*AIM OF THE EXERCISE*: Copy the entries exactly. Leave out any pictures.

#### RECORDS SHOWN ####

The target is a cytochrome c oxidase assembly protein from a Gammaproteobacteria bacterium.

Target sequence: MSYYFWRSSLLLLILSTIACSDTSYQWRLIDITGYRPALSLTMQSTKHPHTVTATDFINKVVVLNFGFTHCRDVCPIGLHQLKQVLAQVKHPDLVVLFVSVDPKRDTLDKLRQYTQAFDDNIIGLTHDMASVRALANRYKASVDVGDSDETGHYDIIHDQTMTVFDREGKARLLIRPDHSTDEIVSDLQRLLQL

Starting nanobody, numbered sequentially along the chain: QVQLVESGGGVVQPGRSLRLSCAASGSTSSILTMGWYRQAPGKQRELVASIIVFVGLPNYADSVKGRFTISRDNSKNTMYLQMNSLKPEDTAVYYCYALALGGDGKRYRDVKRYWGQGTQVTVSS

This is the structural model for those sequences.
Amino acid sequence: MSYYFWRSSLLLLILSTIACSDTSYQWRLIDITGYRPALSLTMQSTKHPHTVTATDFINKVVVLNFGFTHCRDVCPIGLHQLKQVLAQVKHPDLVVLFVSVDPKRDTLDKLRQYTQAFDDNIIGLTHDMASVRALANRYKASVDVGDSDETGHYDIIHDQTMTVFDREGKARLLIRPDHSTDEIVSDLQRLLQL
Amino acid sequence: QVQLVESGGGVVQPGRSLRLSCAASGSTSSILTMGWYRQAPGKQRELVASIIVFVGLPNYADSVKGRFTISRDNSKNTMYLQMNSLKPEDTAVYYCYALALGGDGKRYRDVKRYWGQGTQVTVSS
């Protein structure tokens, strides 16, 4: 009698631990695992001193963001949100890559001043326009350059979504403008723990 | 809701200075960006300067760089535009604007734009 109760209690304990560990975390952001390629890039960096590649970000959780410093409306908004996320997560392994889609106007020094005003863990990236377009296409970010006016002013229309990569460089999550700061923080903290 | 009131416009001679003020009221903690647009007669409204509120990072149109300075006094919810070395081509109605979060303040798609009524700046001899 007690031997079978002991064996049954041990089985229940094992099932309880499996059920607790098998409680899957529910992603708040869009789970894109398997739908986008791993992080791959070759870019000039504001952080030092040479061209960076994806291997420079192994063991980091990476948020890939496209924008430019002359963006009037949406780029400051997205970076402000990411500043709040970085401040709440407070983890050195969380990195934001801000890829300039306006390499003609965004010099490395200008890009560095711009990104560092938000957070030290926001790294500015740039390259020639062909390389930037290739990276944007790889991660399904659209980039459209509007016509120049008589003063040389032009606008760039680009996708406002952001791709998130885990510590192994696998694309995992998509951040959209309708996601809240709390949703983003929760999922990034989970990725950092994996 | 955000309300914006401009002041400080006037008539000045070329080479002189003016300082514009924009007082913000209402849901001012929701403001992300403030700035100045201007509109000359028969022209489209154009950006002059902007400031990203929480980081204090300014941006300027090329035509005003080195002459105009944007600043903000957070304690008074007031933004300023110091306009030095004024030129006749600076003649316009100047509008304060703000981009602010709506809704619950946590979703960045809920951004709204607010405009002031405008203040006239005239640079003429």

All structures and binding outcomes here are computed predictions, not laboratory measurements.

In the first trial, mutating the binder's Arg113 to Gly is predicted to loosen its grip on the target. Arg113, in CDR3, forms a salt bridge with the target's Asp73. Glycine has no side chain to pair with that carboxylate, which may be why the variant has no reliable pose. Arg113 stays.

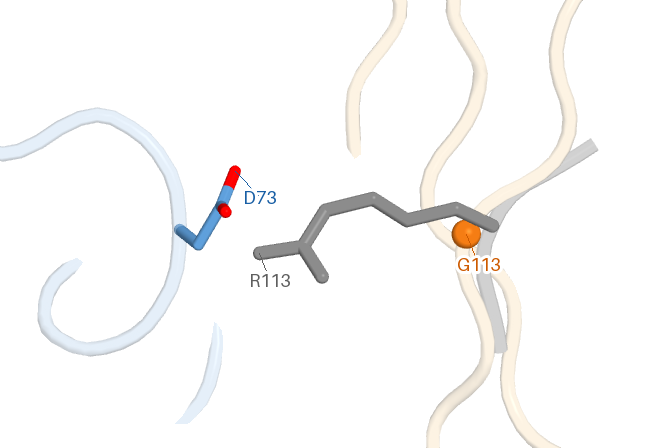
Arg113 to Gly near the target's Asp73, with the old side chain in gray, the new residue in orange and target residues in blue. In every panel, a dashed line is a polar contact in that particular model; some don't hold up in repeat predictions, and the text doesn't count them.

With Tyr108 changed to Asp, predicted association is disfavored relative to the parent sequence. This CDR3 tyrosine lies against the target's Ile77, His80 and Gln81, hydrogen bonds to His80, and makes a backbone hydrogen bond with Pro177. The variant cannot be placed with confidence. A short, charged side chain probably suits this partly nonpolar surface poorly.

####

*REPLY TO THE TASK*:
The target is a cytochrome c oxidase assembly protein from a Gammaproteobacteria bacterium.

Target sequence: MSYYFWRSSLLLLILSTIACSDTSYQWRLIDITGYRPALSLTMQSTKHPHTVTATDFINKVVVLNFGFTHCRDVCPIGLHQLKQVLAQVKHPDLVVLFVSVDPKRDTLDKLRQYTQAFDDNIIGLTHDMASVRALANRYKASVDVGDSDETGHYDIIHDQTMTVFDREGKARLLIRPDHSTDEIVSDLQRLLQL

Starting nanobody, numbered sequentially along the chain: QVQLVESGGGVVQPGRSLRLSCAASGSTSSILTMGWYRQAPGKQRELVASIIVFVGLPNYADSVKGRFTISRDNSKNTMYLQMNSLKPEDTAVYYCYALALGGDGKRYRDVKRYWGQGTQVTVSS

This is the structural model for those sequences.
Amino acid sequence: MSYYFWRSSLLLLILSTIACSDTSYQWRLIDITGYRPALSLTMQSTKHPHTVTATDFINKVVVLNFGFTHCRDVCPIGLHQLKQVLAQVKHPDLVVLFVSVDPKRDTLDKLRQYTQAFDDNIIGLTHDMASVRALANRYKASVDVGDSDETGHYDIIHDQTMTVFDREGKARLLIRPDHSTDEIVSDLQRLLQL
Amino acid sequence: QVQLVESGGGVVQPGRSLRLSCAASGSTSSILTMGWYRQAPGKQRELVASIIVFVGLPNYADSVKGRFTISRDNSKNTMYLQMNSLKPEDTAVYYCYALALGGDGKRYRDVKRYWGQGTQVTVSS
């Protein structure tokens, strides 16, 4: 009698631990695992001193963001949100890559001043326009350059979504403008723990 | 809701200075960006300067760089535009604007734009 109760209690304990560990975390952001390629890039960096590649970000959780410093409306908004996320997560392994889609106007020094005003863990990236377009296409970010006016002013229309990569460089999550700061923080903290 | 009131416009001679003020009221903690647009007669409204509120990072149109300075006094919810070395081509109605979060303040798609009524700046001899 007690031997079978002991064996049954041990089985229940094992099932309880499996059920607790098998409680899957529910992603708040869009789970894109398997739908986008791993992080791959070759870019000039504001952080030092040479061209960076994806291997420079192994063991980091990476948020890939496209924008430019002359963006009037949406780029400051997205970076402000990411500043709040970085401040709440407070983890050195969380990195934001801000890829300039306006390499003609965004010099490395200008890009560095711009990104560092938000957070030290926001790294500015740039390259020639062909390389930037290739990276944007790889991660399904659209980039459209509007016509120049008589003063040389032009606008760039680009996708406002952001791709998130885990510590192994696998694309995992998509951040959209309708996601809240709390949703983003929760999922990034989970990725950092994996 | 955000309300914006401009002041400080006037008539000045070329080479002189003016300082514009924009007082913000209402849901001012929701403001992300403030700035100045201007509109000359028969022209489209154009950006002059902007400031990203929480980081204090300014941006300027090329035509005003080195002459105009944007600043903000957070304690008074007031933004300023110091306009030095004024030129006749600076003649316009100047509008304060703000981009602010709506809704619950946590979703960045809920951004709204607010405009002031405008203040006239005239640079003429």

All structures and binding outcomes here are computed predictions, not laboratory measurements.

In the first trial, mutating the binder's Arg113 to Gly is predicted to loosen its grip on the target. Arg113, in CDR3, forms a salt bridge with the target's Asp73. Glycine has no side chain to pair with that carboxylate, which may be why the variant has no reliable pose. Arg113 stays.

Arg113 to Gly near the target's Asp73, with the old side chain in gray, the new residue in orange and target residues in blue. In every panel, a dashed line is a polar contact in that particular model; some don't hold up in repeat predictions, and the text doesn't count them.

With Tyr108 changed to Asp, predicted association is disfavored relative to the parent sequence. This CDR3 tyrosine lies against the target's Ile77, His80 and Gln81, hydrogen bonds to His80, and makes a backbone hydrogen bond with Pro177. The variant cannot be placed with confidence. A short, charged side chain probably suits this partly nonpolar surface poorly.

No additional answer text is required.